+++ Supplied entries +++
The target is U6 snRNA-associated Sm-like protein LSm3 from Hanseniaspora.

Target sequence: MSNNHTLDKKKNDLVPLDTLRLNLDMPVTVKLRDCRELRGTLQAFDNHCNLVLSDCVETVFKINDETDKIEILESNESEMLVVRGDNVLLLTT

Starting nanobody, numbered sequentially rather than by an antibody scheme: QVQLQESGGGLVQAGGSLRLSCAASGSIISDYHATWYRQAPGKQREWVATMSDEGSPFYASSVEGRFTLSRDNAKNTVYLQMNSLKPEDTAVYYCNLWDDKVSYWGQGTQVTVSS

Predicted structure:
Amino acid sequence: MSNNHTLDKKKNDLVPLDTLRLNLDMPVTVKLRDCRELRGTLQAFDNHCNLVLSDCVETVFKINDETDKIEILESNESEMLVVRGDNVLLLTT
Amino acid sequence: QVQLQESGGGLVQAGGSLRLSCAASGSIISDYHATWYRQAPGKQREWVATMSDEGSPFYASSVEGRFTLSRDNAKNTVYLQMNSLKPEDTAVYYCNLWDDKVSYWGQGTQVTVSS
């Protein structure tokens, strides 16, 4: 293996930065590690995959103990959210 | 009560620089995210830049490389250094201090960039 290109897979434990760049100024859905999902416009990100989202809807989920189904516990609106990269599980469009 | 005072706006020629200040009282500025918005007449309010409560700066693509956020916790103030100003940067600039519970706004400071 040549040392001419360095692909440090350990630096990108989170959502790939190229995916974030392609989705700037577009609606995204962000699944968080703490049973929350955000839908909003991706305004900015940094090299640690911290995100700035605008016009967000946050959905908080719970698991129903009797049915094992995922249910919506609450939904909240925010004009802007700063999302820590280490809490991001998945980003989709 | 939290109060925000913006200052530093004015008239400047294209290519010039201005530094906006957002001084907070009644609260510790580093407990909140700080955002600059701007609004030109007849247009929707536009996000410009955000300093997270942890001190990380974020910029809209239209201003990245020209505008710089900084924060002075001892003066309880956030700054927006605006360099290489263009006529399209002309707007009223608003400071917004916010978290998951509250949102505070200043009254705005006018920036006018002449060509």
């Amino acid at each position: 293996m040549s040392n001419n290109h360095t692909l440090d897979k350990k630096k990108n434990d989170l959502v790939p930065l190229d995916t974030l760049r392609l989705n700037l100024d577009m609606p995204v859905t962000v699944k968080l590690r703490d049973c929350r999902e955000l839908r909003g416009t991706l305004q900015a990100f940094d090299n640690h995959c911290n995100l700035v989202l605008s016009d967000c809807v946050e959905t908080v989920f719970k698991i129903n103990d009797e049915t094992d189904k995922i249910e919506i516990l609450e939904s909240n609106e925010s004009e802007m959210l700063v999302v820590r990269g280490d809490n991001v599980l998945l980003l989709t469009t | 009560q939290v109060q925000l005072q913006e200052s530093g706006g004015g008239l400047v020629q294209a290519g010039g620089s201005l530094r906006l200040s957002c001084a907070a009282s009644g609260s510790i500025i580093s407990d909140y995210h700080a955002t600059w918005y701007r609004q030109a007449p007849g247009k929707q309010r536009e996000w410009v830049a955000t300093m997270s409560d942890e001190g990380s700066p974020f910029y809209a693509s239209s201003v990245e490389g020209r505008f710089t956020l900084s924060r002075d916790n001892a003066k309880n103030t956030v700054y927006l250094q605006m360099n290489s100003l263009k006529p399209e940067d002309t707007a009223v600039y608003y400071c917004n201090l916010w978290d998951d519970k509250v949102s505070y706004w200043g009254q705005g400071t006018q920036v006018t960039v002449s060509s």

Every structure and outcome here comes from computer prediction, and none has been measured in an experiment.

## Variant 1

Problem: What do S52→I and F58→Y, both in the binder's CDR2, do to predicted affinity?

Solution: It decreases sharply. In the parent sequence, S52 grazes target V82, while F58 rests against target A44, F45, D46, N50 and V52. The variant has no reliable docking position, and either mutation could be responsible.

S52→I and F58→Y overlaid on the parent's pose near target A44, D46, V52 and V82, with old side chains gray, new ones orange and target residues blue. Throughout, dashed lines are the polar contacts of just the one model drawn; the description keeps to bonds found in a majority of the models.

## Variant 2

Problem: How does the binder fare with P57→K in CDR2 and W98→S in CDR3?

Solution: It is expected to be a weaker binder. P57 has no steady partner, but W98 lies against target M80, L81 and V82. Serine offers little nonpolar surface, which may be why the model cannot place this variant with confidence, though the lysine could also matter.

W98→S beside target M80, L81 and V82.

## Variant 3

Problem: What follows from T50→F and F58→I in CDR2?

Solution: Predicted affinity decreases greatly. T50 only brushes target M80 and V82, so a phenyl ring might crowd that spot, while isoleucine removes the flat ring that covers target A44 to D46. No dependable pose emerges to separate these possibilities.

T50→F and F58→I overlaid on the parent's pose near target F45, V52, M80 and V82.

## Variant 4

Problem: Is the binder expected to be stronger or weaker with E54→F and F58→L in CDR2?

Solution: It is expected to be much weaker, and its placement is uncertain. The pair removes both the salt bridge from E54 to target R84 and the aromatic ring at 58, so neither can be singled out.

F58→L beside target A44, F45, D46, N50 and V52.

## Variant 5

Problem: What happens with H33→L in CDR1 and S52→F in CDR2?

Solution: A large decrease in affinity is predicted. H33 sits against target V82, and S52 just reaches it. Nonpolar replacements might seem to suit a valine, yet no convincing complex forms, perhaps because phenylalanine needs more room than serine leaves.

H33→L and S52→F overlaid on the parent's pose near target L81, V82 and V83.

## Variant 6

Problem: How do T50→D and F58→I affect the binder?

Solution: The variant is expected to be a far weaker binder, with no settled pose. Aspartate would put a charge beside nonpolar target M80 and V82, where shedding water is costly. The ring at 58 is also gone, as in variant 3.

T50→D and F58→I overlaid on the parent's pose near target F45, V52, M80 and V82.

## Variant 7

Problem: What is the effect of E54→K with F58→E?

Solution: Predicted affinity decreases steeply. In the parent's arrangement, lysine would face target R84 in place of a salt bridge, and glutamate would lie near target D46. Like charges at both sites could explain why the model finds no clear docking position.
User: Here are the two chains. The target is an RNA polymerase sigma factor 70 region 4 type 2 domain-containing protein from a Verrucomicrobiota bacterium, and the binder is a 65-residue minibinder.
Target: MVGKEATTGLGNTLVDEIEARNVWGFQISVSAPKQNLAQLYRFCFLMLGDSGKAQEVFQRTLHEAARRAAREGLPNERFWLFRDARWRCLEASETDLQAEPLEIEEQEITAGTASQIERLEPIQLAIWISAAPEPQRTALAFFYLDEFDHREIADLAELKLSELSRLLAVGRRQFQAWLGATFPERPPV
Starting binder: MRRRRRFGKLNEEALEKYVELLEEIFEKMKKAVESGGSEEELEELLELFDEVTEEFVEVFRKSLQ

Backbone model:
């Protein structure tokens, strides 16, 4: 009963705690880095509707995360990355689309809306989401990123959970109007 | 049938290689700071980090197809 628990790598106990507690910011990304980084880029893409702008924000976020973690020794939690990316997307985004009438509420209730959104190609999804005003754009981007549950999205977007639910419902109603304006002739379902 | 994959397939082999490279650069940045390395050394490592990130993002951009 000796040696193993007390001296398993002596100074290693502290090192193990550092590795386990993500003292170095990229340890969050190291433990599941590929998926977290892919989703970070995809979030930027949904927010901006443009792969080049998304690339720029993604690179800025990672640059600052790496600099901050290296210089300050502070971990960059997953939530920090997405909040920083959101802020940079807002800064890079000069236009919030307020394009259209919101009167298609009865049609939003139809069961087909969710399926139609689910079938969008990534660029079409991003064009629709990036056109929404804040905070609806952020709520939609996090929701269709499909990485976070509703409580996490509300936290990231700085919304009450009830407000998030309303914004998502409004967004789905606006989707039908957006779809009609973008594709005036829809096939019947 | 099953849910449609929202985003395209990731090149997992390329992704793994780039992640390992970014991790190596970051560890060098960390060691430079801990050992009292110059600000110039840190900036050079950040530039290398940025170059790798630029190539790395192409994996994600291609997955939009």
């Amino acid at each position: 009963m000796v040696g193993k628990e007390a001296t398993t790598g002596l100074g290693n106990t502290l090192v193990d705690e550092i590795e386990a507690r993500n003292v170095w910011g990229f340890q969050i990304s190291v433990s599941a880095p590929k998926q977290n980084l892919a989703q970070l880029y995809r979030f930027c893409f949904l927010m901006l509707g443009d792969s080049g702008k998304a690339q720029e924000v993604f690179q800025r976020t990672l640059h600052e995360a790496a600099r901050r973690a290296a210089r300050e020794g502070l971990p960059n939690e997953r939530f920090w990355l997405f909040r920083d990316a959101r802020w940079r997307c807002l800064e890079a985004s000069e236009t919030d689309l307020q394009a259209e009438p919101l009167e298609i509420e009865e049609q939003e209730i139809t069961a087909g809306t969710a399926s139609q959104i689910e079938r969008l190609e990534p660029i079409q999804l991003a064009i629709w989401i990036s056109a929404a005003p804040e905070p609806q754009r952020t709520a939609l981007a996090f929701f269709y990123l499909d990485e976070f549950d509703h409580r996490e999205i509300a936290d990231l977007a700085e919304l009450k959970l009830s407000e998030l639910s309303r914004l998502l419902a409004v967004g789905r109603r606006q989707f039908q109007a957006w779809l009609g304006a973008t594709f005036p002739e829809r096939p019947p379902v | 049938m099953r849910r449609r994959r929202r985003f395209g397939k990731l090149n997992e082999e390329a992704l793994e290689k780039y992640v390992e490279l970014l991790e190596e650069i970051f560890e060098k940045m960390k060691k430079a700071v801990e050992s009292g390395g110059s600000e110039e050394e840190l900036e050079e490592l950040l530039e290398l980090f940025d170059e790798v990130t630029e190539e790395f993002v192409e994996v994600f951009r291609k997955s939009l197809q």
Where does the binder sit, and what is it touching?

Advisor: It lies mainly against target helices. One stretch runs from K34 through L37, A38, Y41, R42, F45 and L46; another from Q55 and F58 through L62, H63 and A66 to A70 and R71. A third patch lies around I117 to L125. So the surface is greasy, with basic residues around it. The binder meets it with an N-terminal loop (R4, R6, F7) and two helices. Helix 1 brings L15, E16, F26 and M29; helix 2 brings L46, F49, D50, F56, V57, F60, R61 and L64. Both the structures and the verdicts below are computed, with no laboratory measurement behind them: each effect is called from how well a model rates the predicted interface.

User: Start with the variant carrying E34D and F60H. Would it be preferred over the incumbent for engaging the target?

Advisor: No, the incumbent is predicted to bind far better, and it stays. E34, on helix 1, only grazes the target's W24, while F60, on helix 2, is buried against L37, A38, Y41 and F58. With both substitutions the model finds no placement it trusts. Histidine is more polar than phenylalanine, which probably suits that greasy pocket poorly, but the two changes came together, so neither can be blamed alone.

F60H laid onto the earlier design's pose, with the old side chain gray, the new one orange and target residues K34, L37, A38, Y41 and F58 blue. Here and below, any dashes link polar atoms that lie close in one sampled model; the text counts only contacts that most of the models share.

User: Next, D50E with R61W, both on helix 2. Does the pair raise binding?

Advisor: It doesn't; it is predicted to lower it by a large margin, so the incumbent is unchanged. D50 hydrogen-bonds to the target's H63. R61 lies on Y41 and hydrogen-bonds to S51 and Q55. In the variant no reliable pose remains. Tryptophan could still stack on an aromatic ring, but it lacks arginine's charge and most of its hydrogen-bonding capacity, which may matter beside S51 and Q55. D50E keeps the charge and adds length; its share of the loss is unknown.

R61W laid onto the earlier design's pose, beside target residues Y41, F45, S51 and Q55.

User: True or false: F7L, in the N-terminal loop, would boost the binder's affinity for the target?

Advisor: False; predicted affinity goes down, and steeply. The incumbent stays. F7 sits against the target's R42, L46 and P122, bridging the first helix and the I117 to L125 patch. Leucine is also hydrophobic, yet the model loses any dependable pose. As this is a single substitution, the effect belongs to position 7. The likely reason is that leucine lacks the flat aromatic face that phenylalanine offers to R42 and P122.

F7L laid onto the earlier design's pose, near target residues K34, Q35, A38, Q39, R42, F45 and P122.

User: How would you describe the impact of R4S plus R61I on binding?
+++
Brief –
With the first line being the one containing "User: Next, D50E" and the last line the one containing "Advisor: It doesn't;", transcribe exactly the lines above that fall in that range.

Answer for the task –
User: Next, D50E with R61W, both on helix 2. Does the pair raise binding?

Advisor: It doesn't; it is predicted to lower it by a large margin, so the incumbent is unchanged. D50 hydrogen-bonds to the target's H63. R61 lies on Y41 and hydrogen-bonds to S51 and Q55. In the variant no reliable pose remains. Tryptophan could still stack on an aromatic ring, but it lacks arginine's charge and most of its hydrogen-bonding capacity, which may matter beside S51 and Q55. D50E keeps the charge and adds length; its share of the loss is unknown.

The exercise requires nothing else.